师婆搭着牲口棚子,很是严肃认真地算了算,末了吃惊道:“呀,相公这可是个极好的命数!一生富贵,衣食无忧,命中有贤惠娇妻并二子,福禄双全!”
体面青年笑道:“是么?我家贤弟谈了二回亲,一个跛了脚,一个麻子脸,不知这贤惠娇妻在何方?”
师婆神秘地将带疤的青年拉过一旁:“相公不必担心,老婆子是过来人,可是见惯了这风月中□。俗话说,女大饿如狼!姑娘家大了,自然是恨嫁了,相公头二宗不如意,何不物色物色姑娘年纪大些的人家呢?”
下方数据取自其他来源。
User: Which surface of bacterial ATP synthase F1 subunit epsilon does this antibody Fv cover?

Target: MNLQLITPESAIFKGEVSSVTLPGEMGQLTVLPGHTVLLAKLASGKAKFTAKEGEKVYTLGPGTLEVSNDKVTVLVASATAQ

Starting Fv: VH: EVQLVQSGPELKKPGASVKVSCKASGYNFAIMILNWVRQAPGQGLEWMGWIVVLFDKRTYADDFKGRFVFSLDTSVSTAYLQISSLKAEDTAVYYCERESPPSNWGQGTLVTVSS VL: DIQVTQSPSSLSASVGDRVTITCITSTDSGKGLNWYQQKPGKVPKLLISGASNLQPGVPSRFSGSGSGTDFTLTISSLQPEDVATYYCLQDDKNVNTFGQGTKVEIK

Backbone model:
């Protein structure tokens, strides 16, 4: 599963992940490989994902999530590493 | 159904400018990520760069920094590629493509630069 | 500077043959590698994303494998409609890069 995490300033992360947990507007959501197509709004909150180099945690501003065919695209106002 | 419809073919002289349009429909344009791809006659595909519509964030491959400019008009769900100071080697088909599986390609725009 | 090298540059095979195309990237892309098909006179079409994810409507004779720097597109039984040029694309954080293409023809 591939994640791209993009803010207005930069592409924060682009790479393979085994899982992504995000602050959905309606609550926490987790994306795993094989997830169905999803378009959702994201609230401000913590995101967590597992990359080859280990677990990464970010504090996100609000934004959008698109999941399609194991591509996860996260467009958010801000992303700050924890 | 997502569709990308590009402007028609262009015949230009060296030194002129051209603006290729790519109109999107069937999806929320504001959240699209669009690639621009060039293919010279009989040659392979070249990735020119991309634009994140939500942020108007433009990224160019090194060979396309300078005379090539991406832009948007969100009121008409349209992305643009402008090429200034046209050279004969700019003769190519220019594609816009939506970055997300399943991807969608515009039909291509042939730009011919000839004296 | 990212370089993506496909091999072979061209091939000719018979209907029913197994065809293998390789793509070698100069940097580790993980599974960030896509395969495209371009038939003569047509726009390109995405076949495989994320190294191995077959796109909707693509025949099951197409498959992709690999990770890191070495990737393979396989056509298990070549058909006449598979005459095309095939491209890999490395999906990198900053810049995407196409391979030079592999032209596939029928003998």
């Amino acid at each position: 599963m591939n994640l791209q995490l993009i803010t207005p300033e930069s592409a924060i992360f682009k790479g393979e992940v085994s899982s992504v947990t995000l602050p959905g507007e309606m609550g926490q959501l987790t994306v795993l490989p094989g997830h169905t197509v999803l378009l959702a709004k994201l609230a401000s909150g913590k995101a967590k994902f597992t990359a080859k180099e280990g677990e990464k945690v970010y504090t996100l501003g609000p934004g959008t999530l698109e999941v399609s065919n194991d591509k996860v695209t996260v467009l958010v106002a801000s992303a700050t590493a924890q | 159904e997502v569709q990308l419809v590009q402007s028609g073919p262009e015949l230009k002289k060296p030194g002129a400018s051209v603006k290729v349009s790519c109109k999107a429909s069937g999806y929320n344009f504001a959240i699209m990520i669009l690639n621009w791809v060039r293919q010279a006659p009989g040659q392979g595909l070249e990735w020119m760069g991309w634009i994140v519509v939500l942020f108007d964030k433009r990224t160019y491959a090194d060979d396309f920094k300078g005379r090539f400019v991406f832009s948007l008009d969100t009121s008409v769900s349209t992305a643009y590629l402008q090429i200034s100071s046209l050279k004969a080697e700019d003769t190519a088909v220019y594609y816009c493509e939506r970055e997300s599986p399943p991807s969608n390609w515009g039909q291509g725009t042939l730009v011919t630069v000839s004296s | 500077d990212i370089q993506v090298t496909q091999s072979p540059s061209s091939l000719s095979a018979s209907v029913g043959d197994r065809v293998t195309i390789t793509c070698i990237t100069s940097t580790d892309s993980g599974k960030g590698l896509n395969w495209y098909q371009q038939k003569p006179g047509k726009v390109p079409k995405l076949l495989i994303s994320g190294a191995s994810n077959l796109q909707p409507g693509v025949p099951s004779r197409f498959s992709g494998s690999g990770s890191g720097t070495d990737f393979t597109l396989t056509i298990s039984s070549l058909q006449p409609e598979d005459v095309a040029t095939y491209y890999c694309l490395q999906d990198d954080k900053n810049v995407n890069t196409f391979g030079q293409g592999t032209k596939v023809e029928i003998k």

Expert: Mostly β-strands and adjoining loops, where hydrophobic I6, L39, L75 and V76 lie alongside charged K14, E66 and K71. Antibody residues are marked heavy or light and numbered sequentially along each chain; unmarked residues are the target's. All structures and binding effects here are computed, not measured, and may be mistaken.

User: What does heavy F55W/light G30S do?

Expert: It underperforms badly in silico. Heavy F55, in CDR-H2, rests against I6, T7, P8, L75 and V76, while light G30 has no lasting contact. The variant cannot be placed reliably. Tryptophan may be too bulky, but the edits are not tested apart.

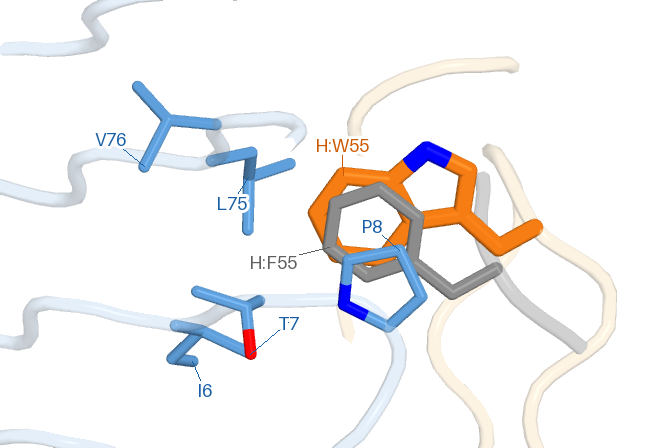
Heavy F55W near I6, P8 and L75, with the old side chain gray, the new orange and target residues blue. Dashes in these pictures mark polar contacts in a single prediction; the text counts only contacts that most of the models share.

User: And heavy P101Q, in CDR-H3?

带疤青年被说得一愣,轻轻便挣开了婆子的手。那一瞬间,我见他神色微微带了点古怪。
后来我才知道他为什么会有这种表情。
新主人府上姓李,是个京官。李府并不是十分富贵,却也让我这种从乡下来的开了眼界。我在这里不再需要拉磨,不需要披着丑不拉唧的布幡子走街串巷。我只需每天伴着那名姓顾的带疤青年上值散值便好。很快我便给养得油光水膘。
我的幸福日子,在遇到那只赤色五花鬃而终结。
那只马,是当今六王爷的坐骑。据说是西域进贡的番马,高大威猛,眼神觑睨。
一切像恶梦。
我至今不明白,我那整天闷声不吭,惯常总缩在角落里巴不得全天下都没发现他的存在的丑八怪主人,是如何勾搭上六王爷的。
而六王爷,又是如何看上丑八怪主人的。
总不能因为两人都长得特丑罢?
反正,我是没这种想法的。我在街上,看到哪只比我更瘦毛更脏的驴,我从来只有想扬一顿沙子的想法,结交同类?傻去吧。两只瘦驴走在一起,给别的驴笑么?
我第一回见到六王爷是在暴雨的街上。王爷很丑,然而整个人清雅贵气、气质温润如玉,谈吐之间有种让人如沐春风的感觉,是个很不错的人。
这时王爷乘骄,恶梦还没开始,一切还好。王爷命人备了干布给我擦干泼湿的鬃毛,十分体贴。